-- Records provided follows --

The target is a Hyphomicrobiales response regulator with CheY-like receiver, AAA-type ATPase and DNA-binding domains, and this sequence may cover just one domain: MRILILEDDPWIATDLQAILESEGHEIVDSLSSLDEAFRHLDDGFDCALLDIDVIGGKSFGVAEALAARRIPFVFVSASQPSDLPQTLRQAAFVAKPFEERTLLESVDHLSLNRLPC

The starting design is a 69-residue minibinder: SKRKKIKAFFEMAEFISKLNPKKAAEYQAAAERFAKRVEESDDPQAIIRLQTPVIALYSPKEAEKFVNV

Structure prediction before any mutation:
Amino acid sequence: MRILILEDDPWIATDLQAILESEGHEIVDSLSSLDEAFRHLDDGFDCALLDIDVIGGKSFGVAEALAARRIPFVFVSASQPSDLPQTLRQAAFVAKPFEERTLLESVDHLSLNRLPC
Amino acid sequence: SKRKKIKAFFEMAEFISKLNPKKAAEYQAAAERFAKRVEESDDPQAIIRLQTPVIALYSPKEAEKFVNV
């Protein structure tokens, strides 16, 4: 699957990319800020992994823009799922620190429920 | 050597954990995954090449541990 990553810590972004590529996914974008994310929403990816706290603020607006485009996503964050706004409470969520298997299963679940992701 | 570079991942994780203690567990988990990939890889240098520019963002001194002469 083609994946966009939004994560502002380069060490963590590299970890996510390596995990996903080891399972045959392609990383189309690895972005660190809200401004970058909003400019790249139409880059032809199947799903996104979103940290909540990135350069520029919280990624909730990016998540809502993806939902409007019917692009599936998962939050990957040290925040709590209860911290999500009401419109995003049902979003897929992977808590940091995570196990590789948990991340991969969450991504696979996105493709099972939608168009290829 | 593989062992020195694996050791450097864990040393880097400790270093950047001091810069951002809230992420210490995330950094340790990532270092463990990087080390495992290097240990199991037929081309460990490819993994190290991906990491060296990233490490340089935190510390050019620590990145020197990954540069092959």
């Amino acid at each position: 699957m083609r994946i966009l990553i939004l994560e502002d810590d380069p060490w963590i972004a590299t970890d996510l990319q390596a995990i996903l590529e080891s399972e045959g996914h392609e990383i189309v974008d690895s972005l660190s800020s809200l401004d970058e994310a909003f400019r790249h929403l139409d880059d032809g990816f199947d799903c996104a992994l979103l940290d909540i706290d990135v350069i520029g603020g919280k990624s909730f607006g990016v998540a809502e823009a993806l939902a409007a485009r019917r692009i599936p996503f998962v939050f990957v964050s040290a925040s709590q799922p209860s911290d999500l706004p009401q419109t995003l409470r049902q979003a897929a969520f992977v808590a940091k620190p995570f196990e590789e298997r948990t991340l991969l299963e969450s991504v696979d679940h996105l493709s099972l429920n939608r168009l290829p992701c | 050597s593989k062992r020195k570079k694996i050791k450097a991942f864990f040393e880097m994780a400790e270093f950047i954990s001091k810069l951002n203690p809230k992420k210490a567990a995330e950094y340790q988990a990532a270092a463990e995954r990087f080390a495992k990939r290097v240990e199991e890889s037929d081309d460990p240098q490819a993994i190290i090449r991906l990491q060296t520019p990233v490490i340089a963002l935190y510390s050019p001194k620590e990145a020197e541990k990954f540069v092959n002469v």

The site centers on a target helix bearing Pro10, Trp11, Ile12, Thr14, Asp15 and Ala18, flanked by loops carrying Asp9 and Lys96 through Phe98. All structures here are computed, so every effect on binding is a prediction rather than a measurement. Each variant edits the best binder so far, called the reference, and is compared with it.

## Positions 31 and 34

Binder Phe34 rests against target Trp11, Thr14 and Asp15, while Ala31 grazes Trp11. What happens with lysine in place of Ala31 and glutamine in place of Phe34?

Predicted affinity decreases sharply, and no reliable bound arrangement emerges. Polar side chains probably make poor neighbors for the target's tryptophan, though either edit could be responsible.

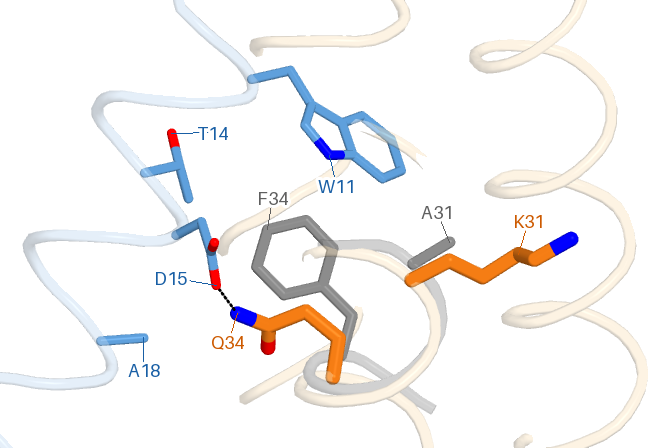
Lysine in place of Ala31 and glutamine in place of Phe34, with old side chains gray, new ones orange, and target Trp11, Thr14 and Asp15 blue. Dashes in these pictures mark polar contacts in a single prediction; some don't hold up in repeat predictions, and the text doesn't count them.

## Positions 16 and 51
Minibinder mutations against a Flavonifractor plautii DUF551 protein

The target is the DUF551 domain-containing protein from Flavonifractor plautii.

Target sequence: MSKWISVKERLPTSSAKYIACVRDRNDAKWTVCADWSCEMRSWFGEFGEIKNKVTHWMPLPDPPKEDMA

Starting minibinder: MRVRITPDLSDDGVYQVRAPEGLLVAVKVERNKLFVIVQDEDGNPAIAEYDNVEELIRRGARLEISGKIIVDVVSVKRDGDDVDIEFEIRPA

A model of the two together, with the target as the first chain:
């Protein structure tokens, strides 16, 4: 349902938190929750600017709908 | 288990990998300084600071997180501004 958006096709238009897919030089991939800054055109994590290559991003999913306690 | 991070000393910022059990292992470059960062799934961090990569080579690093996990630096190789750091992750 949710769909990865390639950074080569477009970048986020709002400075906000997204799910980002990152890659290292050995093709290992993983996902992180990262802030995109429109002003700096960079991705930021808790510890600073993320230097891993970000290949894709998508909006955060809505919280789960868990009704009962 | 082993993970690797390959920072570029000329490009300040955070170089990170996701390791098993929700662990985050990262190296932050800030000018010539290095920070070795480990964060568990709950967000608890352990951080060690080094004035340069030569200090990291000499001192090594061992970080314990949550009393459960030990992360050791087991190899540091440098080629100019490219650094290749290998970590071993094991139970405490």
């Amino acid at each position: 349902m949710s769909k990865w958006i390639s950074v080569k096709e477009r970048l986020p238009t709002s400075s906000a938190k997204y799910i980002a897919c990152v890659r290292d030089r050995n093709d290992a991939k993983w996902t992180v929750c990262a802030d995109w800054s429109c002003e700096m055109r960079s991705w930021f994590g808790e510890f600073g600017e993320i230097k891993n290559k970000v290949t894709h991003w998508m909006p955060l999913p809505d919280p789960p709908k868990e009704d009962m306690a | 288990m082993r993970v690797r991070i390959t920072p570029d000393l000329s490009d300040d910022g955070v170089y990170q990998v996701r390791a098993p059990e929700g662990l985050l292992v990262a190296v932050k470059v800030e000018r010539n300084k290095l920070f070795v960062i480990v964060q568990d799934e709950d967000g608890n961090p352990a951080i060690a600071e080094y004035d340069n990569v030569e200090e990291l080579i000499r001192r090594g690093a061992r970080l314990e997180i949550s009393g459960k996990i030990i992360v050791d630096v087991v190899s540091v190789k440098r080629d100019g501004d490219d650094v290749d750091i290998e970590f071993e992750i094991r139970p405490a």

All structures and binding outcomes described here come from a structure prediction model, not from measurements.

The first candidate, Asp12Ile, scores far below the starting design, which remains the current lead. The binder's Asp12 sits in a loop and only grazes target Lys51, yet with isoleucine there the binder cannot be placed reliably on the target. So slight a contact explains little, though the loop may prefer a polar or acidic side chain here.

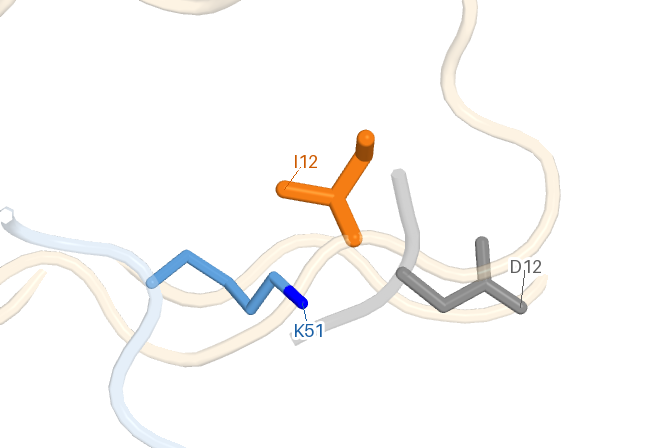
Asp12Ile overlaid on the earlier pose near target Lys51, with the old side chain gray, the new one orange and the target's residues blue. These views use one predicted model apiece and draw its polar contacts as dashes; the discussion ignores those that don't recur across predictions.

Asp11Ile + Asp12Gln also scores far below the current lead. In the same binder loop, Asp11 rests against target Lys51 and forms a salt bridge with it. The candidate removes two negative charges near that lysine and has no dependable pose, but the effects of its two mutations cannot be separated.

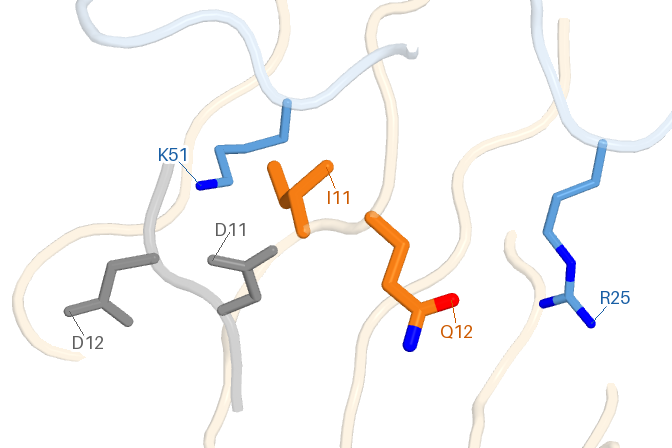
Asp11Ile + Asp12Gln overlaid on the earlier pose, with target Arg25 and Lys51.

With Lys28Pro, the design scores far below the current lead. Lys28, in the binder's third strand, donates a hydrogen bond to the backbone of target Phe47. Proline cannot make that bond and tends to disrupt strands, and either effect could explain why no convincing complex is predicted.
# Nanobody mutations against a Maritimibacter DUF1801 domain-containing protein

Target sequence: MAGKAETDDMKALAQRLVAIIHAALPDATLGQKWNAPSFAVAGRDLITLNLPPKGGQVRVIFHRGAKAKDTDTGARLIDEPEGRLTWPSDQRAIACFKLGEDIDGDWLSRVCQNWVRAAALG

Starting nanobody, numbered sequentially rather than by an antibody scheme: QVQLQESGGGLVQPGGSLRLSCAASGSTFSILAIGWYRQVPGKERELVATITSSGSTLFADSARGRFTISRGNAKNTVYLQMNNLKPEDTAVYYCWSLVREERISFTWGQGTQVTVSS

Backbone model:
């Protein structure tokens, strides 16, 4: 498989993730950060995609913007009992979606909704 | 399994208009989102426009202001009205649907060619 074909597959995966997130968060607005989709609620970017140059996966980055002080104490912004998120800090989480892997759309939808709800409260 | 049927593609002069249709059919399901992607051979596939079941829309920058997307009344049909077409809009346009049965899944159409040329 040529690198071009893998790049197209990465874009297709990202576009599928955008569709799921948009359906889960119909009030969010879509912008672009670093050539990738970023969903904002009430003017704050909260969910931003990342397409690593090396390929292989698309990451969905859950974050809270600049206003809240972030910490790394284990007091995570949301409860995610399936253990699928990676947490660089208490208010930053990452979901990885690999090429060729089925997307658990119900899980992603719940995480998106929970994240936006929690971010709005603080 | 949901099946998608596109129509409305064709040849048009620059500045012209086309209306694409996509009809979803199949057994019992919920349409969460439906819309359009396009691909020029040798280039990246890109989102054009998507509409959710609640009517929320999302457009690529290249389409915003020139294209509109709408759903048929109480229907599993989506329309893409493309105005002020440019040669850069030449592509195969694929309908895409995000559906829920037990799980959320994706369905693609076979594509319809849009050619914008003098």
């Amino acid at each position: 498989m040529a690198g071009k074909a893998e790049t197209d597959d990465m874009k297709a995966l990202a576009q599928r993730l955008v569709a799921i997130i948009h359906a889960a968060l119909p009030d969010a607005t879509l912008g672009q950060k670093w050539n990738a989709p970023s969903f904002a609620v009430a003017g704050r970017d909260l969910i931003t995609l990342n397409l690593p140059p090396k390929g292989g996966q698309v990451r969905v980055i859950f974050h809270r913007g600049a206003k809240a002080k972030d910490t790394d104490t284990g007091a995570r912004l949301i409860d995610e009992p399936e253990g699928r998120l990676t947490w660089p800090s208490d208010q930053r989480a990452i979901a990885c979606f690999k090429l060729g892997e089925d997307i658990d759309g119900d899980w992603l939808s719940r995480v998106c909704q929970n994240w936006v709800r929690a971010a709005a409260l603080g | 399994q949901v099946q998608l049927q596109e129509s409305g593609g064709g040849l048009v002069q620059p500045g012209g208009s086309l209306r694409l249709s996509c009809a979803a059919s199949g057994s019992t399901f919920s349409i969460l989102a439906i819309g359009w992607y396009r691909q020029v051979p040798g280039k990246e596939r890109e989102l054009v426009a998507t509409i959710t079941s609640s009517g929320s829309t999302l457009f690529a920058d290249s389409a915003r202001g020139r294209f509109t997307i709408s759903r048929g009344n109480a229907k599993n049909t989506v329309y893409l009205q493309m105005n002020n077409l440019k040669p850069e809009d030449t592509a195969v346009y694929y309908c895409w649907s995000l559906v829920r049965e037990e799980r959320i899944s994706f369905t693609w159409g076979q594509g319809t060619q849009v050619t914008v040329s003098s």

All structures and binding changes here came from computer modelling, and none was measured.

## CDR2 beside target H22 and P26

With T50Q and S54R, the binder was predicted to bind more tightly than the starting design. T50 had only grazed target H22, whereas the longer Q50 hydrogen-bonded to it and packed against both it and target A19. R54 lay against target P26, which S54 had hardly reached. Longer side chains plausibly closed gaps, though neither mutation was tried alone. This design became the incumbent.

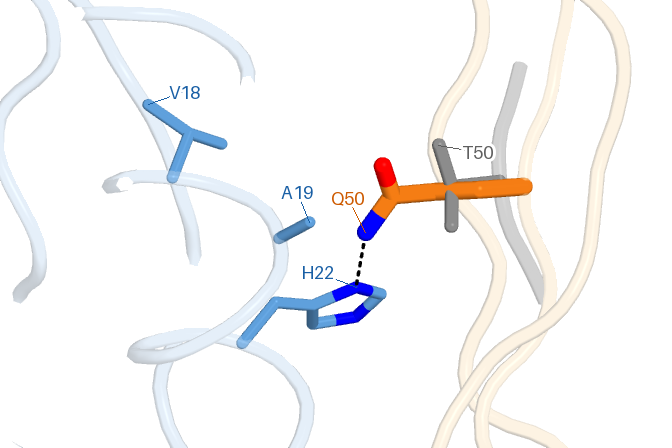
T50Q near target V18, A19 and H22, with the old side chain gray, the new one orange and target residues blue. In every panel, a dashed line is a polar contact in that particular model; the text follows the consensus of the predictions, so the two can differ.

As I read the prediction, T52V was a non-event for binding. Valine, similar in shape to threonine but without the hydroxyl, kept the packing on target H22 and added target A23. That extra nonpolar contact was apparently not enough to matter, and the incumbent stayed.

-- Records provided concluded --

The expected answer is every line in the data above that carries the string "Positions".

## Positions 31 and 34
## Positions 16 and 51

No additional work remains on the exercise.